OK, streets are narrow. Two way streets are barely wide enough for two cars to pass by each other, and all the cars are small. No Texas sized pickups in sight. On most of these narrow two way residential streets, people must also park in the street. Remember, they are barely wide enough for two cars to pass each other anyway. Add cars parked on both sides of the street and try to figure out how two way traffic gets by. Go ahead, see if you can picture this.
What they do is never part right across the street from each other, so cars just weave in and out of parked/unparked/parked areas, stopping periodically to let opposite flowing traffic get through. It's an amazing dance and requires expert depth perception (which I do not have, and that is why I find this so terrifying). There is often just inches of clearance, and all drivers keep a hand on their driver side rear view mirror so they can flatten it against their car when necessary. Despite this, people seem to drive very, very fast around these streets. Most intersections are roundabouts, and I still have absolutely no idea how anyone figures out who has the right of way. When I see a stop light, I'm just grateful. At least there is some order in the intersection.

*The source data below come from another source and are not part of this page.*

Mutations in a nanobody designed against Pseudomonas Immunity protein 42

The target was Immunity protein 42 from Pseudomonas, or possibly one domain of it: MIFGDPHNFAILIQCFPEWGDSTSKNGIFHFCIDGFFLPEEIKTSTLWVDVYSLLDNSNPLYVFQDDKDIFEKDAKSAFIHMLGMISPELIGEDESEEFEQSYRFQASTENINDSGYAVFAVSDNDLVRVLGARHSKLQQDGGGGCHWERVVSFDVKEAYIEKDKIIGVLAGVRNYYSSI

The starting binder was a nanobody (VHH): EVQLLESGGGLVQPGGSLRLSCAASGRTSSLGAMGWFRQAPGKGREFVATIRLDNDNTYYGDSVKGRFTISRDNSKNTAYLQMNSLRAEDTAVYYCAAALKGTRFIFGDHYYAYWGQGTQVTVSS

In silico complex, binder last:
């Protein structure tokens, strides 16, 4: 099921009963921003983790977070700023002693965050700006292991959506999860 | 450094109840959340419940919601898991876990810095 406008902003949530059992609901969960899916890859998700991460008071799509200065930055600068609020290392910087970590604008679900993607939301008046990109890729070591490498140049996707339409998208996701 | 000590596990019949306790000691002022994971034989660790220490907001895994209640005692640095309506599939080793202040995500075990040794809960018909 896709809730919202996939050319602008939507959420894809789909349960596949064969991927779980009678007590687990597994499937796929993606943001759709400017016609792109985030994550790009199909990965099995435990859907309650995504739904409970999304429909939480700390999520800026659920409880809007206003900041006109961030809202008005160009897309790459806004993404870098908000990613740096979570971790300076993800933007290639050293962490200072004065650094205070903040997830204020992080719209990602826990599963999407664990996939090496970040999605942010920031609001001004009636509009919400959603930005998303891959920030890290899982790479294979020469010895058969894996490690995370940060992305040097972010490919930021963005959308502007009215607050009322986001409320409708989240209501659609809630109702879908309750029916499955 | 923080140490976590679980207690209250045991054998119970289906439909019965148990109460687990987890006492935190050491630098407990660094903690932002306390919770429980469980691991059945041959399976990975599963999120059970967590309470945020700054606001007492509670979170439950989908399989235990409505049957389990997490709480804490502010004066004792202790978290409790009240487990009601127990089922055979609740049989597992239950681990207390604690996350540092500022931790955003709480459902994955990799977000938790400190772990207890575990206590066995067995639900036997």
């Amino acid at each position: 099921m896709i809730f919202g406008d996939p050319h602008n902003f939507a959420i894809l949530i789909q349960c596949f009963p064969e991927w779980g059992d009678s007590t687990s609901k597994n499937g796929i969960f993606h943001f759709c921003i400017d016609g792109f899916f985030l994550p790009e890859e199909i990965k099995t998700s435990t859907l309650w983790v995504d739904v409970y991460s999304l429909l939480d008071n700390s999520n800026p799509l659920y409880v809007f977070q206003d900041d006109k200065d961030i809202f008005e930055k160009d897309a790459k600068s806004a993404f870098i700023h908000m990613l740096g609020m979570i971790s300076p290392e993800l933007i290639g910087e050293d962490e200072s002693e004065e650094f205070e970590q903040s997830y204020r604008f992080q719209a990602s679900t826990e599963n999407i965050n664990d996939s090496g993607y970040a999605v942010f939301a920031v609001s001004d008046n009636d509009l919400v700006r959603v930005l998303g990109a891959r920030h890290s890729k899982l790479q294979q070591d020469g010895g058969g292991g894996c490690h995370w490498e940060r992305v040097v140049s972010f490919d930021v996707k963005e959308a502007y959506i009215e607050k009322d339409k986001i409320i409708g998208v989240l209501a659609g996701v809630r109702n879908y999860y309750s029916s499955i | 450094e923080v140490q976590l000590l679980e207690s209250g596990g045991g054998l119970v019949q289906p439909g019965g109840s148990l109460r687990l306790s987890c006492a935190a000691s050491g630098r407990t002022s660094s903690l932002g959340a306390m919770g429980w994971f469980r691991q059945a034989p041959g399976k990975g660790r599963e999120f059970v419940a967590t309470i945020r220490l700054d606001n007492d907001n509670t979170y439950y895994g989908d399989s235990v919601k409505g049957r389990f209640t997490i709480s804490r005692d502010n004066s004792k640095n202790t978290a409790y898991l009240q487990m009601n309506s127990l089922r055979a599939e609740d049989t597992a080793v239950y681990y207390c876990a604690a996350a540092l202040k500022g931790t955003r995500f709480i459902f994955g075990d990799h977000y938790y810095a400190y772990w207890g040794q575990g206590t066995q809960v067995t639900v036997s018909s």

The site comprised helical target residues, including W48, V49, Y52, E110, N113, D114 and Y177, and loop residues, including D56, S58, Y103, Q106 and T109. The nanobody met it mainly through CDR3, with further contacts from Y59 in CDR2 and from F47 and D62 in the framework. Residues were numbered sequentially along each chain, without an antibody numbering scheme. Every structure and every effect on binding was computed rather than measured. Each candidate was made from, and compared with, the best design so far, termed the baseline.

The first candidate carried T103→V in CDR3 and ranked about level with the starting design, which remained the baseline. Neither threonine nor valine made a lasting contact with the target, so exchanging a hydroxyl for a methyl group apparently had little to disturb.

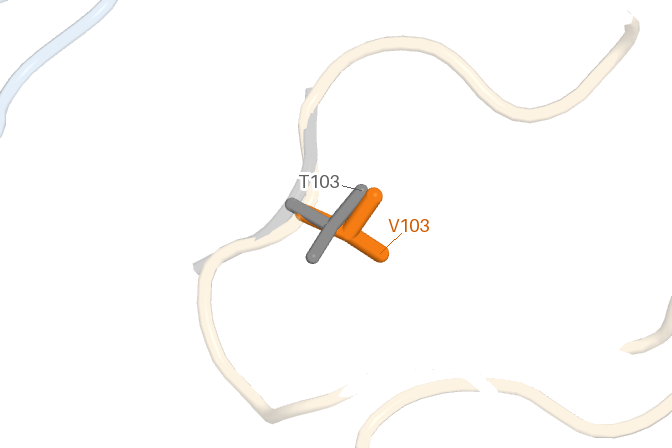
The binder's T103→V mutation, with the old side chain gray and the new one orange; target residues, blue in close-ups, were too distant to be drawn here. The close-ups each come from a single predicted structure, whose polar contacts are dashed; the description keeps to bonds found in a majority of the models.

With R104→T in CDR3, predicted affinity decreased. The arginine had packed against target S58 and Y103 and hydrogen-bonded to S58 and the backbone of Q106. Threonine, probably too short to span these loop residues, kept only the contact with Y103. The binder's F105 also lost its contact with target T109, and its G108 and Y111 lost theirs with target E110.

This has all brought me to questions of safely and self-regulation and just learning to trust that others will work with you. In Jonathan's and Adriana's house, there is a very steep set of stair steps to the landing where the study is and then a short flight to the actually second story. They have installed very, very sturdy baby gates at each end of the staircase. The baby gates themselves are extremely treacherous--we have to step over an iron bar about four inches above the step to which they are attached, and because the stairs have a narrow tread, it also means that the first step up and the first step down are pretty unusable.
Now, Joshua has no problem navigating up and down--he's lived too long now in multi-story environments to be bothers by this. But Samuel, "The rocket," who has no fear, will scamper up them quickly and then just as quickly think he can scamper down them--and has already taken one major tumble. For his sake, either the top or bottom gate is securely fastened (and I do mean securely--it takes an adult two hands to open the gates) depending on where he is. At no time is he given free access to the stairs. This is rule number one and there are no exceptions.

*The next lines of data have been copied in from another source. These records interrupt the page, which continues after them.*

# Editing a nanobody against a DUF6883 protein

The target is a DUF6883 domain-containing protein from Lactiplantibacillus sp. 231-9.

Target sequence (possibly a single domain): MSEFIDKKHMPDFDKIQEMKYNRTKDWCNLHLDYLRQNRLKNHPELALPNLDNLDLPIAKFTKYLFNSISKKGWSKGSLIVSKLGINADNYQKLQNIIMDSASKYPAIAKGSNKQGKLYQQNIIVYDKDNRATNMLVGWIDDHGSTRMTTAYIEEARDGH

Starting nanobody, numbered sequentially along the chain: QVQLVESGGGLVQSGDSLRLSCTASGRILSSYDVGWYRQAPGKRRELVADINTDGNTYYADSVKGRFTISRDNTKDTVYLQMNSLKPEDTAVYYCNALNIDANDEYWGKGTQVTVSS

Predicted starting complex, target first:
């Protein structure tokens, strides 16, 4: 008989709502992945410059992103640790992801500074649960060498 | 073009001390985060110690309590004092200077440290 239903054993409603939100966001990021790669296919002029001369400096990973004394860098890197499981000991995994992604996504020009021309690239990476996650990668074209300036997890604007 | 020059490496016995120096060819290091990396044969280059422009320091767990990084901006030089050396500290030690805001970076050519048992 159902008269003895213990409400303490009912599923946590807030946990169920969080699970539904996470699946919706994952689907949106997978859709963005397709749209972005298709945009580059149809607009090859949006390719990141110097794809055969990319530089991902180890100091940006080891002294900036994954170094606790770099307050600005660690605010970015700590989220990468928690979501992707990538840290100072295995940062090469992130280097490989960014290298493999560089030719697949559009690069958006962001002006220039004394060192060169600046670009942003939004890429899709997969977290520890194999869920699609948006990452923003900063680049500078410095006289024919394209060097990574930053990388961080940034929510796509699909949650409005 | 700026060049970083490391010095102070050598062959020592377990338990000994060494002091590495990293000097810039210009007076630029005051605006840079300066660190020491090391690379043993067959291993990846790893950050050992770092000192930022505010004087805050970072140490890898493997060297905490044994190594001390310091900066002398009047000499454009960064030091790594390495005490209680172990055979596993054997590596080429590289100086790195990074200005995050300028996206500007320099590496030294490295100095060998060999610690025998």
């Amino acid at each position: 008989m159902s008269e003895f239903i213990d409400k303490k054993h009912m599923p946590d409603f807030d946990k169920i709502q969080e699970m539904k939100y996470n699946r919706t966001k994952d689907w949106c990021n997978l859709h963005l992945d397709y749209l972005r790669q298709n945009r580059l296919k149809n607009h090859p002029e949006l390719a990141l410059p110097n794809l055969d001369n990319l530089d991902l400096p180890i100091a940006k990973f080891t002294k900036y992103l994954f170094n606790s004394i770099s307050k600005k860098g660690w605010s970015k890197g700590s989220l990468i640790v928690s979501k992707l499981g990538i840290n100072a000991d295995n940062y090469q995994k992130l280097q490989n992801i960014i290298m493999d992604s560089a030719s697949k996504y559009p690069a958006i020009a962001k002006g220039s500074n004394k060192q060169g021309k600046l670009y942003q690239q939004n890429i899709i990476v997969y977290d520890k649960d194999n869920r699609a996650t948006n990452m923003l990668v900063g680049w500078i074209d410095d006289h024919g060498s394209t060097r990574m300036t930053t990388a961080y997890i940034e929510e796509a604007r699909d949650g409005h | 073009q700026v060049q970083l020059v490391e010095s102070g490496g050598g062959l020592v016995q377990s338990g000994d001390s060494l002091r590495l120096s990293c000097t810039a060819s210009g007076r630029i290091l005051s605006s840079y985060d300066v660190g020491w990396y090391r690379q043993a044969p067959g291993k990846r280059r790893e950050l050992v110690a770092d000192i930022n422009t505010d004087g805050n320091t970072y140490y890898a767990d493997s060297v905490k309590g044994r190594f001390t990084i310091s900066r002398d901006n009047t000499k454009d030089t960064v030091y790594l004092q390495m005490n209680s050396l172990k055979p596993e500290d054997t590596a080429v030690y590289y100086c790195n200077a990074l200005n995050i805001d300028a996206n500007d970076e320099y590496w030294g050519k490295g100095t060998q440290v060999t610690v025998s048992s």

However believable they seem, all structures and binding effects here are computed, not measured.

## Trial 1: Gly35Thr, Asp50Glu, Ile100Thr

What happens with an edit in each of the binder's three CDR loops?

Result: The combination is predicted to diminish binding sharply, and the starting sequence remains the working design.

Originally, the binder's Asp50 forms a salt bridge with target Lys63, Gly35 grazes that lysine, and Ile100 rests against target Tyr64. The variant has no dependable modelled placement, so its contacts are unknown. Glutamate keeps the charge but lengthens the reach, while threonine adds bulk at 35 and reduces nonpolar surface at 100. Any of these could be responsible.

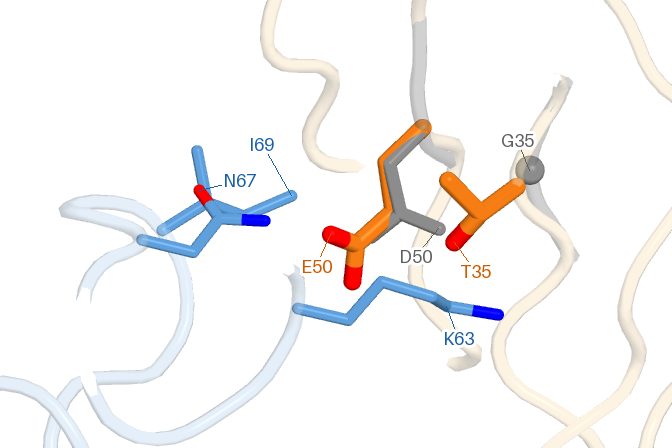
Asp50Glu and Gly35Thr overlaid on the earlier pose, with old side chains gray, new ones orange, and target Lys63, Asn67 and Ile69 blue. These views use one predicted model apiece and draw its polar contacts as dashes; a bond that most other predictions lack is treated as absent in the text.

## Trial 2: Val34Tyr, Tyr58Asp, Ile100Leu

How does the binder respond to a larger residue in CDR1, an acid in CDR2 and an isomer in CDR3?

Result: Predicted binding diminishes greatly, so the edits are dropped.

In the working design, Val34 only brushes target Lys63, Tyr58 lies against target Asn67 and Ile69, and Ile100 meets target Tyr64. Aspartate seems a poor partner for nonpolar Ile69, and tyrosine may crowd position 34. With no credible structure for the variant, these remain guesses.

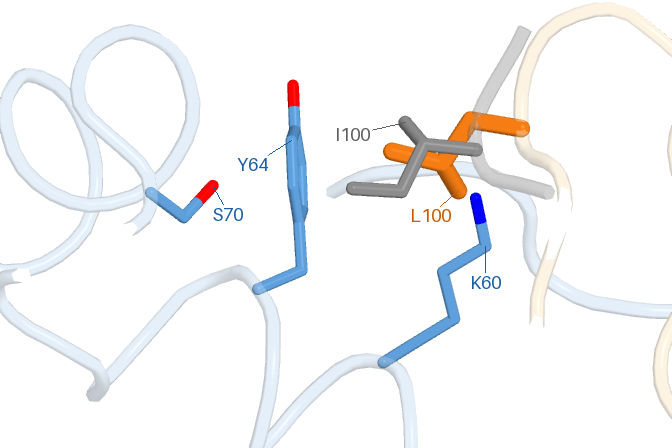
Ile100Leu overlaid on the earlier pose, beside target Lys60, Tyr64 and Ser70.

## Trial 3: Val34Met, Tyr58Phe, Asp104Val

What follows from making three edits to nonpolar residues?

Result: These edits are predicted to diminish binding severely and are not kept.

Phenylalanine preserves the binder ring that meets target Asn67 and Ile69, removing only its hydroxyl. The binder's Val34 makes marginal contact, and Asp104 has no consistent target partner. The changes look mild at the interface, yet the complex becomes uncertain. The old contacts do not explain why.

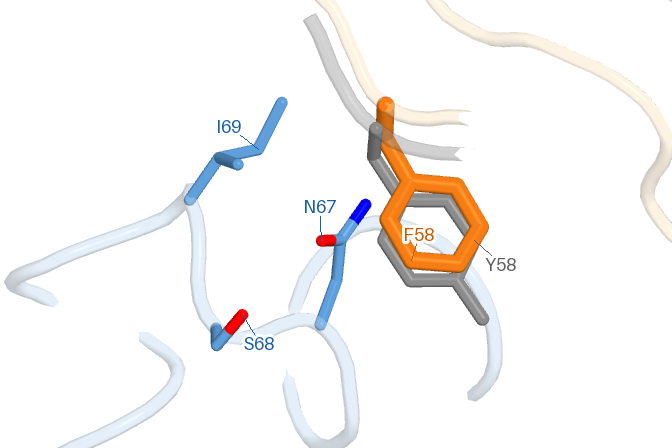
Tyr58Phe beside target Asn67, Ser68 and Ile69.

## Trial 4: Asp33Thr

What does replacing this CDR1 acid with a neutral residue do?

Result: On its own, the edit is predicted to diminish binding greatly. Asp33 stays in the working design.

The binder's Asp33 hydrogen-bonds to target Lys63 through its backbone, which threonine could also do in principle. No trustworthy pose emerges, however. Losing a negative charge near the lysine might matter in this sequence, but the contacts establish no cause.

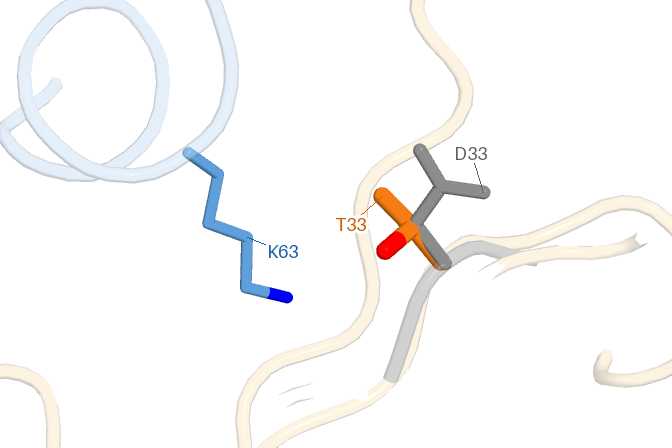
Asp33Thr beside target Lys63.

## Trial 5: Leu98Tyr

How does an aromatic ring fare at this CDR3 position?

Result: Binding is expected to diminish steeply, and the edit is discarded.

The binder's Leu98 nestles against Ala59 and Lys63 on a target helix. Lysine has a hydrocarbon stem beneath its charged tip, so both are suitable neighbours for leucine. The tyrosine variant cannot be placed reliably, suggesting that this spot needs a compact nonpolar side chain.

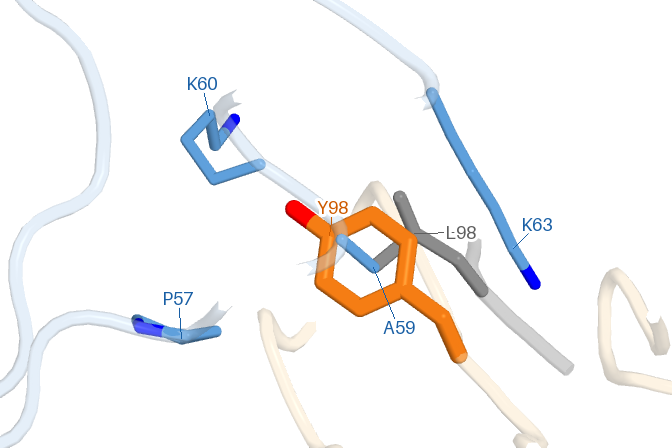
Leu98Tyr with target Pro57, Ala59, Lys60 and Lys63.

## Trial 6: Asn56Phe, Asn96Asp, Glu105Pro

So, naturally, in order to keep Samuel safe, the adults must be put in a precarious position, especially when going down because of the location of the iron bar. I've almost fallen more than once myself. Personally, I think this is the right thing to do, and it also means that the children can be left alone either upstairs or downstairs for short periods of time without and adult because of the secure gates.
But I'm even more fully aware that there is no such thing as a fully safe environment. We have to accept some risk tolerance or no one can ever move again. The children pretty well can wander indoors or out, especially with me here, but clearly Adriana can't keep her eye on them every moment. And there are more steps outside, steep ones leading to the upper part of the back garden. I remember that I used playpens a lot to corral my children when necessary, but that is not part of the mindset for Adriana as a parent, so these children are having to learn a great deal of self-regulation at an early age in order to stay alive. I'm actually quite impressed with what they do know for such young children and occasionally wonder if we've so over-protected ours in the USA that we've taken all the adventure out of life. Truth is, unless these children learn a decent tolerance for risk and risk-taking, they'll ever be able to drive a car over here, and that would be a huge loss to them.
Just my evening musings. Dinner is nearly ready and the children, I write hopefully, will be heading for bed shortly. Otherwise, the witching hour will soon begin!